Regeneration has occurred but has been limited in diversity with the main tree species dominated by birch. Much of the field layer has become rank with purple moor grass or smothered by bracken.
The Isle of Carna is a beautiful 600 Acre Island
in Loch Sunart on the West Coast of Scotland.
The Island has two holiday cottages available to let.
Our Project Aims:
Ecosystem Processes
To facilitate the highest level of species diversity possible without favoring a particular species or habitat.
We focus on restoring ecosytem processes and let nature decide the rest.
Climate Support
To support climate cooling functions through healthy soil building and increased longevity of photosynthesis.
By keeping healthy soils covered with green growing plants and encouraging a diversity of habitats, including trees, we can support the cooling hydrological functions responsible for 95% of the heat dynamics of the planet.
Nutrient Cycling
To ensure the whole food web is supplied with minerals for optimal health and that they’re quickly recycled.
Part of this process involves mimicking the action of predated large herbivores by bunching and moving cattle to stimulate nutrient cycling and create ‘herd effect’ then allowing long periods of recovery.
Truly Sustainable
To help support the family owners in creating a resilient and profitable enterprise that will ensure this management is truly sustainable.
To develop a model that can be scaled and replicated over some of the vast upland landscapes of the North West Highlands and Islands.
Regeneration or Planting?
We are supporting regeneration over and above tree planting to maintain the wild and un-fenced nature of the Island.
Some absent species such as hawthorn will be incorporated into hedges and small copses to provide a seed source.
We are developing native ‘wild’ composting techniques to improve the complexity of the soil biology in regenerating areas.
Complexity and Balance
To support the establishment of all native tree saplings through deer control and encourage natural habitat ‘mosaics’ and create more dead wood within woodland to increase diversity.

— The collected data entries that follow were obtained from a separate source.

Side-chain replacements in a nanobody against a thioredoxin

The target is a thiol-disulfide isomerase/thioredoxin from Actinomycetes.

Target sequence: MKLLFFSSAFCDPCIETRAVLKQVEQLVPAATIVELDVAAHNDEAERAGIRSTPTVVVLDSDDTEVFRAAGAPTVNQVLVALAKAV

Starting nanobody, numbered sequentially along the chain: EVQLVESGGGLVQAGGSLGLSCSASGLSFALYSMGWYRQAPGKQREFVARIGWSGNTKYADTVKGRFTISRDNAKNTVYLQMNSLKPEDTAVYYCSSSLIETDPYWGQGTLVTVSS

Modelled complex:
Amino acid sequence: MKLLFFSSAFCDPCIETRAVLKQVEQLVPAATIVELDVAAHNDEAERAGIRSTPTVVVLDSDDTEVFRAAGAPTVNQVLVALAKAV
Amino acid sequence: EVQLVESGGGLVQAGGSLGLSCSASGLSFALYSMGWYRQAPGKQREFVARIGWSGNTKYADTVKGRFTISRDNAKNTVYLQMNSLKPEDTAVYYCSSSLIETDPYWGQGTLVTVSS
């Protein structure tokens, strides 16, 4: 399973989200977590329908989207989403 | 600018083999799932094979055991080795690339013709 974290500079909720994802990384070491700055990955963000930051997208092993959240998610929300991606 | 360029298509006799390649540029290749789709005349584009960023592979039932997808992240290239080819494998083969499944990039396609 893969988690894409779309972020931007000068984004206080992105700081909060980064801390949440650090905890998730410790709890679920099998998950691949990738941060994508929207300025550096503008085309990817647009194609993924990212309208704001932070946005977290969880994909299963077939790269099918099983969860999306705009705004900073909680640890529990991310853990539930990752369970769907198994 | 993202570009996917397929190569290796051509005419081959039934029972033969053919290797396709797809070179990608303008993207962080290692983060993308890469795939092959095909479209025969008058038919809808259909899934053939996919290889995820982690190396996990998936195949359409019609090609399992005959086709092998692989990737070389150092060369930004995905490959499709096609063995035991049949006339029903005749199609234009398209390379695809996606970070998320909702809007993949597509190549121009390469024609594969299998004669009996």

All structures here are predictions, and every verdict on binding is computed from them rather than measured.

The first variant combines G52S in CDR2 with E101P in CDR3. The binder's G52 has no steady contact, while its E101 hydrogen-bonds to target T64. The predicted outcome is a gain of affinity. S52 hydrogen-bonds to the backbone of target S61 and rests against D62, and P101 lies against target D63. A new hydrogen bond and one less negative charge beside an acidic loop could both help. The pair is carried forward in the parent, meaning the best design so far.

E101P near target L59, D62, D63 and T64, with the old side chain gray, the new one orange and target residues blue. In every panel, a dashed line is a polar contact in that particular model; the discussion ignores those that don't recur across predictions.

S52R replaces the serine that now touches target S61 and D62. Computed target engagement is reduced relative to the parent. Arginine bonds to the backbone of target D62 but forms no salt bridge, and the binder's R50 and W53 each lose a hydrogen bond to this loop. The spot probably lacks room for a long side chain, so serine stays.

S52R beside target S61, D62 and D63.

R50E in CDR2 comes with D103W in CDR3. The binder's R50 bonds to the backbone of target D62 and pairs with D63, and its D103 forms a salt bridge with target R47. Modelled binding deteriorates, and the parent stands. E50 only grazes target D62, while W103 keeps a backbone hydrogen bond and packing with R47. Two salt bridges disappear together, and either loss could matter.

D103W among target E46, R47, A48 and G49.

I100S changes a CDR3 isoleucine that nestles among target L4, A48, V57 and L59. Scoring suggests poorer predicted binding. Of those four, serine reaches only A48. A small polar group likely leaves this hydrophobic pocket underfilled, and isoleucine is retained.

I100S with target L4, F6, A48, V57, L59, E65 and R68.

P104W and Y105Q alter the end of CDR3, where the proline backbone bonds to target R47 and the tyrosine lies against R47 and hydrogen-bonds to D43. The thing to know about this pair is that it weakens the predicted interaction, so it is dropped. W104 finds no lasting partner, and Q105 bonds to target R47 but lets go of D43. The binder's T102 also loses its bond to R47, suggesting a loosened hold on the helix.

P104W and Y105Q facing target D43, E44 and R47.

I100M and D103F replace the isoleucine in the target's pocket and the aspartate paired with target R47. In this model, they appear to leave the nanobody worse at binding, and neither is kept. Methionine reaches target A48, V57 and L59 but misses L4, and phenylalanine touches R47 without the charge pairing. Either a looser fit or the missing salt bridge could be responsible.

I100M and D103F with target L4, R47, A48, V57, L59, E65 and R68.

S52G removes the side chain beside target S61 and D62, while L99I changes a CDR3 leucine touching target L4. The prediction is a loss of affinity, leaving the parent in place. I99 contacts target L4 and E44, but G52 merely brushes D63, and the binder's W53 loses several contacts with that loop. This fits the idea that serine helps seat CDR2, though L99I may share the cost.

To support small predators like otter, eagle and fox and introduce ponies and pigs to create complexity and therefore better balance in the food web.
From Good to Great.
The long period of rest has allowed woodland and dry heath to develop which supports a range of important species.

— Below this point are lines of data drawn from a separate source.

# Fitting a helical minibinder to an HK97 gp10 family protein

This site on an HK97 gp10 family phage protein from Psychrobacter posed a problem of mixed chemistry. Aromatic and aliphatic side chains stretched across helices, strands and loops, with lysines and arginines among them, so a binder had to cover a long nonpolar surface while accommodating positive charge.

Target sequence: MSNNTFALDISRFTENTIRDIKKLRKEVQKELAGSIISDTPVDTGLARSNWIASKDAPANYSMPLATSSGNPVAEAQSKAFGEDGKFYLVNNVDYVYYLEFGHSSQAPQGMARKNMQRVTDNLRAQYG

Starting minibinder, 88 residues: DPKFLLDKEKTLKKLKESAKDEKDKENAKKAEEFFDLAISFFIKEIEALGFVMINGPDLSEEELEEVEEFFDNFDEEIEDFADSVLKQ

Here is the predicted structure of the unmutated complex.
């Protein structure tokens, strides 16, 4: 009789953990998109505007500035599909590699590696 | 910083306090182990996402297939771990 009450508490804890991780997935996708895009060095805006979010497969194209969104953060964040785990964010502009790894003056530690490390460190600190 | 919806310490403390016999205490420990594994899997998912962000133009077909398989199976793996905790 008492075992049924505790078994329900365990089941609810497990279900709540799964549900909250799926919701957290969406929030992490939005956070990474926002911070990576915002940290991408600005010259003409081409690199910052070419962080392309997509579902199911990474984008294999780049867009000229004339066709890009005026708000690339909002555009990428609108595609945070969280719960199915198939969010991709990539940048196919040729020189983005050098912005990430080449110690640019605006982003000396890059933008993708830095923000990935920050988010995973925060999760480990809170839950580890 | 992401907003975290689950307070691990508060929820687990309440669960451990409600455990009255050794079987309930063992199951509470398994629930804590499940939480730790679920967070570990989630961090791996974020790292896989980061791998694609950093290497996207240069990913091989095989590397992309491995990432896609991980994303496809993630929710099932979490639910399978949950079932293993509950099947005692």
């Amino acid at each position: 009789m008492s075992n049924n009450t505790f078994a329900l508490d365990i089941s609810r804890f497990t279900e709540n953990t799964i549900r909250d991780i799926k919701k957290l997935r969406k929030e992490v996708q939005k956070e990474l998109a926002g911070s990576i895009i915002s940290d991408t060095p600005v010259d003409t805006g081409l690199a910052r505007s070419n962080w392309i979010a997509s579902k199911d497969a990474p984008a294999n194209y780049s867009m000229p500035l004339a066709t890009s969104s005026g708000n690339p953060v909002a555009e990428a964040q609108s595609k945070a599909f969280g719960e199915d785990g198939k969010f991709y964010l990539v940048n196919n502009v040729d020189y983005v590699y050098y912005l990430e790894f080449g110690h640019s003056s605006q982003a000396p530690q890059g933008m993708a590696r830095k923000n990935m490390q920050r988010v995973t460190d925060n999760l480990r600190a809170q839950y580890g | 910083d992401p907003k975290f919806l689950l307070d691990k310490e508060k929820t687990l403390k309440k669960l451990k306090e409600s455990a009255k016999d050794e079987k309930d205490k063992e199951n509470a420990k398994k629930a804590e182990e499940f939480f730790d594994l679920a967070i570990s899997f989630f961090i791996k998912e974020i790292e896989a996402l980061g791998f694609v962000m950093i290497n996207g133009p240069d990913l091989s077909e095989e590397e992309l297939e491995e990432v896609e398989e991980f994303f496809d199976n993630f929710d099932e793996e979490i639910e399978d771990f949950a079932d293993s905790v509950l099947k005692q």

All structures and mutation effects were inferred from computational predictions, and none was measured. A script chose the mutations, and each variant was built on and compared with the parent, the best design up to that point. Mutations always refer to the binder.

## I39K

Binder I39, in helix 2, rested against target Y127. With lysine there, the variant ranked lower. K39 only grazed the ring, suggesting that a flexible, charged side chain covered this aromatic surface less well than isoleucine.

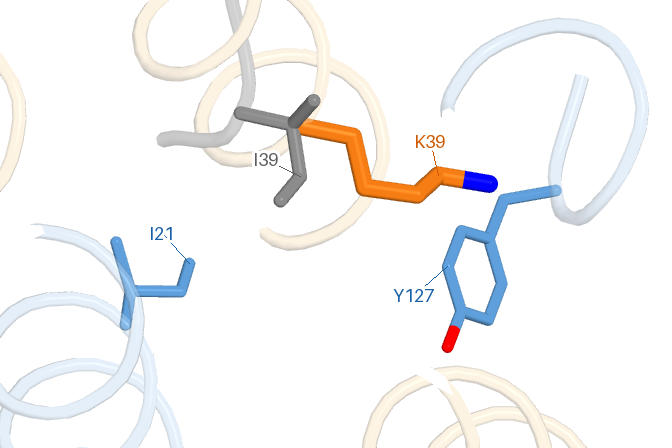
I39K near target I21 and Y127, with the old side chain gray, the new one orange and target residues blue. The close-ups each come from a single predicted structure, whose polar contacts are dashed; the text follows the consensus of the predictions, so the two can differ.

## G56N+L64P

The new woodland however, is predominantly birch, and the grassland and dry heath habitats are becoming choked up with deep plant litter that is limiting photosynthesis – which supplies energy to the entire food web – and impeding succession to a more diverse natural habitat.
In a natural ecosystem, large herbivores, predated by wolves and lynx, would graze down and trample this plant material allowing sunlight to reach more plants and open up patches of soil and transfer seed allowing tree saplings to germinate and increase the cycling minerals they need to thrive.
We hope by restoring some of the missing ecological functions we can achieve a faster and more complex ecological restoration that would be achieved by simply allowing the environment to ‘rest.’